In family photographs where we see an outing or the moment leading up to it, there is an attempt to preserve that instant when all desires seemed about to be fulfilled. Looking now at those faces and gestures, it is inevitable to sense a certain distrust, signs that such a promise would never be fully realized. The images we use to shape a fantasy of happiness now signify an absence; they become ghosts—something we desire as much as it haunts us—because we no longer fully recognize them as part of our world.

The decoration of amusement parks, with its archaic aesthetic, creates the illusion of permanence, of time’s immobility. The carousel horse, paradoxically in motion yet frozen in its pose, resembles the chronophotography of Muybridge’s galloping horse—images that attempt to reclaim through technique what the passage of time does not allow to be retained. In the end, this archaic aesthetic operates as a simulacrum that merely conceals what amusement itself consumes. As Agamben says: “Amidst continuous pastimes and various entertainments, the hours, days, and weeks pass in a flash.”When one realizes that time has passed too quickly, that something has been lost within it, and that amusement itself has driven this passage, the attempt to reverse time is sought—albeit in vain—through the very mechanisms of amusement, now operating in reverse.

What childhood marks is the process of acquiring language—that is, the ability to symbolically articulate form. This is both a gain and a loss: in attempting to appropriate the world by exercising the capacity to represent it, the subject finds themselves condemned to a relationship that is always mediated by things, preventing them from touching them directly.
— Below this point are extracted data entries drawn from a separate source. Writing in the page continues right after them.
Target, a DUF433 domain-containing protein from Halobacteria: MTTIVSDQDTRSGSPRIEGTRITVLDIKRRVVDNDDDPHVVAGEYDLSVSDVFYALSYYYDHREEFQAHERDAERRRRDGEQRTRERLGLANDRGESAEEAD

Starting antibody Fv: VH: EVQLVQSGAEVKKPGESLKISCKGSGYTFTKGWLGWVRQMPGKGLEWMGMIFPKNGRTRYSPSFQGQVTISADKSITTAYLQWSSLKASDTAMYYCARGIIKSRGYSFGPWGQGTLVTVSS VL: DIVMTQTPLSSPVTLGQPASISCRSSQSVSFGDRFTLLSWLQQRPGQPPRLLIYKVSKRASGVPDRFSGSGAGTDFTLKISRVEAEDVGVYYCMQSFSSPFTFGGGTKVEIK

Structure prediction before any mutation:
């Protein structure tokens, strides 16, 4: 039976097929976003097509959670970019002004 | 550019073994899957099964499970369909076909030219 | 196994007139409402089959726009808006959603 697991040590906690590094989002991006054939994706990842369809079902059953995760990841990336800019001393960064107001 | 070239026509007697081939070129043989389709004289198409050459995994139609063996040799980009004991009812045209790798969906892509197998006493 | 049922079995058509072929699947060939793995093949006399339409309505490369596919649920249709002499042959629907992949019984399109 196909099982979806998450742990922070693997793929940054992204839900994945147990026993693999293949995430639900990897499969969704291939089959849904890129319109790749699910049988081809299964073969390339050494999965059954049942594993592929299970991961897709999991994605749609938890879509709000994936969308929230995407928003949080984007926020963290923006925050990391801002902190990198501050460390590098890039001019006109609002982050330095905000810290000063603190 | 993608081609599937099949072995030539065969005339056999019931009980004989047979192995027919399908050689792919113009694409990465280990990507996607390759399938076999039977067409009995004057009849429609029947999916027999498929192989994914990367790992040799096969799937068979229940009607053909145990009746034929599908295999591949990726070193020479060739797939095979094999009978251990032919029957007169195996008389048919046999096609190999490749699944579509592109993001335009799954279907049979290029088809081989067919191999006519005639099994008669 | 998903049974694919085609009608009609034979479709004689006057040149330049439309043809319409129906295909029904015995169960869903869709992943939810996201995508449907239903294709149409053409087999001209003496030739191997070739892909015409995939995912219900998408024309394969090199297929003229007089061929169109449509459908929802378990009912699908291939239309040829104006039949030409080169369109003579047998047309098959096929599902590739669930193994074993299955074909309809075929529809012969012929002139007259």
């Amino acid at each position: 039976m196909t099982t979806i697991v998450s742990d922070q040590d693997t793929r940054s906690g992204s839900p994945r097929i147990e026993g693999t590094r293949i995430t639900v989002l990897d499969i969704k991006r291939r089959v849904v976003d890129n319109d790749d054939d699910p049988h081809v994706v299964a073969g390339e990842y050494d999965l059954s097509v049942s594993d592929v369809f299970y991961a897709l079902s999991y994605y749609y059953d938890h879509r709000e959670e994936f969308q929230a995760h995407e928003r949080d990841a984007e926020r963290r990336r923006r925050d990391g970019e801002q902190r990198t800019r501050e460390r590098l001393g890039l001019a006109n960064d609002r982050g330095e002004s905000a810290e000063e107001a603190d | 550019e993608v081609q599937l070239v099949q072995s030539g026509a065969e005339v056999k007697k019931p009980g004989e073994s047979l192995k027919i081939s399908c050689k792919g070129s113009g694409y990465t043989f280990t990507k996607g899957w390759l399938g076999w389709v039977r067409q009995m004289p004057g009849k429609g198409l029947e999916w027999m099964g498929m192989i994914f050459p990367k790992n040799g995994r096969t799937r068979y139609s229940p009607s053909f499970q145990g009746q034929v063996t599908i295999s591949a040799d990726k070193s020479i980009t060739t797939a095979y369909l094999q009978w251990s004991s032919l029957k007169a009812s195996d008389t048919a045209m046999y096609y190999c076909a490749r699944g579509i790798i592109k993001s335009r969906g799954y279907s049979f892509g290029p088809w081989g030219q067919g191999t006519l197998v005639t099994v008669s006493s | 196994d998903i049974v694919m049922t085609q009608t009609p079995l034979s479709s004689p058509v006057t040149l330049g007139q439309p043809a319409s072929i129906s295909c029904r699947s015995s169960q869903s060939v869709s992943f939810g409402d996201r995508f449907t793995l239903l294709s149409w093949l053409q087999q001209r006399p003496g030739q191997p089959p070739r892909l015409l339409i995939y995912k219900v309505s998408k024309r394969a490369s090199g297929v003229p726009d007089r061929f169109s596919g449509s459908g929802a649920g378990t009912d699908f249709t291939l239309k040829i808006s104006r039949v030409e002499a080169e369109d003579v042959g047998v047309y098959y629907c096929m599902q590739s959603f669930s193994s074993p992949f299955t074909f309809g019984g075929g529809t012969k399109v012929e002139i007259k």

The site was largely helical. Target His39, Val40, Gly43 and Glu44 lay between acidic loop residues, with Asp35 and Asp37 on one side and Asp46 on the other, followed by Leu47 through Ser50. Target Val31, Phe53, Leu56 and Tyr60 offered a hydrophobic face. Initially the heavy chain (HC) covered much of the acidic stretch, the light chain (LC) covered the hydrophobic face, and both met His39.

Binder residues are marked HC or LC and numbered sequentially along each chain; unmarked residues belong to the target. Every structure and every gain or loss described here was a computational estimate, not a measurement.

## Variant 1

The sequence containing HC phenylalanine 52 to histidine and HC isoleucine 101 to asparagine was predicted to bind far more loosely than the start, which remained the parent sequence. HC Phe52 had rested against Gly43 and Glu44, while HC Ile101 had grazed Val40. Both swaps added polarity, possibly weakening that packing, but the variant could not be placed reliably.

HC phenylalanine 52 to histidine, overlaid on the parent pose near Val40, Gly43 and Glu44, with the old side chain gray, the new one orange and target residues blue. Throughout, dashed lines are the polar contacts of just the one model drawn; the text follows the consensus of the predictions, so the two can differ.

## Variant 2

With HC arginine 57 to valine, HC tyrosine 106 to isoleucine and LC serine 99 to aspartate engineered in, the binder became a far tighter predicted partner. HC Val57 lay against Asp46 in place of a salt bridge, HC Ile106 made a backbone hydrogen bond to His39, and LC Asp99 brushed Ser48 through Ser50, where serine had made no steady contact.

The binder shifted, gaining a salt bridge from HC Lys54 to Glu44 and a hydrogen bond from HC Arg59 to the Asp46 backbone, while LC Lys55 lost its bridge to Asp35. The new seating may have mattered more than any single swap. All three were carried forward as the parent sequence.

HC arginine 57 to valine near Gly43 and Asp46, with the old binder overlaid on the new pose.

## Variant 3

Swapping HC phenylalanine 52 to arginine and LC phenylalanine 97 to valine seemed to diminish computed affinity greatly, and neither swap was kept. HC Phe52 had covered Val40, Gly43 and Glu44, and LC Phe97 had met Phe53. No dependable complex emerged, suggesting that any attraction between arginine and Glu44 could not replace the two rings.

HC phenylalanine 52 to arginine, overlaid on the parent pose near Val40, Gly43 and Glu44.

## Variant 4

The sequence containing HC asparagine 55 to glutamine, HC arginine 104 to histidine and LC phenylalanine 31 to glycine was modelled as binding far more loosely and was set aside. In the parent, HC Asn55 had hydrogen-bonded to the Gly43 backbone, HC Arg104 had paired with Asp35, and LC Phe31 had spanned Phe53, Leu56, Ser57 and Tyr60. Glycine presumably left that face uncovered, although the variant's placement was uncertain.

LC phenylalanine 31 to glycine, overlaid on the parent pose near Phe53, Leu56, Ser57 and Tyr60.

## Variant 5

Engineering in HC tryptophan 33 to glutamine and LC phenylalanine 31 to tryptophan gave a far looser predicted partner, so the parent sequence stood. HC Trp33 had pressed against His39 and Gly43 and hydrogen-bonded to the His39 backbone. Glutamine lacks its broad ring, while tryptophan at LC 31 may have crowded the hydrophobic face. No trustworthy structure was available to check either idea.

We recognize certain strategies of compensation: cartography carries the promise that representation (the map) will ensure access to real space (the territory). But what is mapped is already a representation, a toy, a symbolic form constituted by language. In this case, bringing the toy into the scene at full scale (“real” here being a figure of speech) might be an effort to compensate for the failure of the map by making it coincide with the territory—just as the cartographers of Borges’ imagined empire did (“On Exactitude in Science”). Inevitably, this effort points only to a utopia: an inoperative map made for an unreachable territory.

“To make sense” of things is to place them within a certain flow, but also to give them a meaning. It is simultaneously the experience of time and language. To “invert meaning” suggests the desire to return to the starting point, to an origin, to the zero degree of meaning, to the time when all potentialities seemed realizable. But it results in absurdity, in discordant music, in the dysfunctional movement of the toy; in other words, in the awareness that memory will never recover the past intact.

What remains is a certain melancholy. But the response we see is not entirely nihilistic because it does not result in inertia, in the mere acknowledgment of failure. Art is the field where language itself reveals its greatest vitality, where it is possible to play more intensely and freely with its own potentialities. Through art, the goal is not merely to recount these irretrievable moments but also to excavate memory toward a future. This is possible because the origin is not a dead space, a lost paradise. It is still a source of tensions that fuel a search. As Agamben claims, “such an origin can never be completely resolved into ‘facts’ that we may suppose to have historically happened, but it is something that has not yet ceased to happen.” Just as time makes evident what seems irretrievable, it also opens before us the territory where all things remain to be built.

It is not about extracting pure laughter from amusement, like the one we believe existed in childhood. Amusement now pertains to what can be diversedivergent—to the possibility of producing disturbances in the course of a time that often appears linear and homogeneous.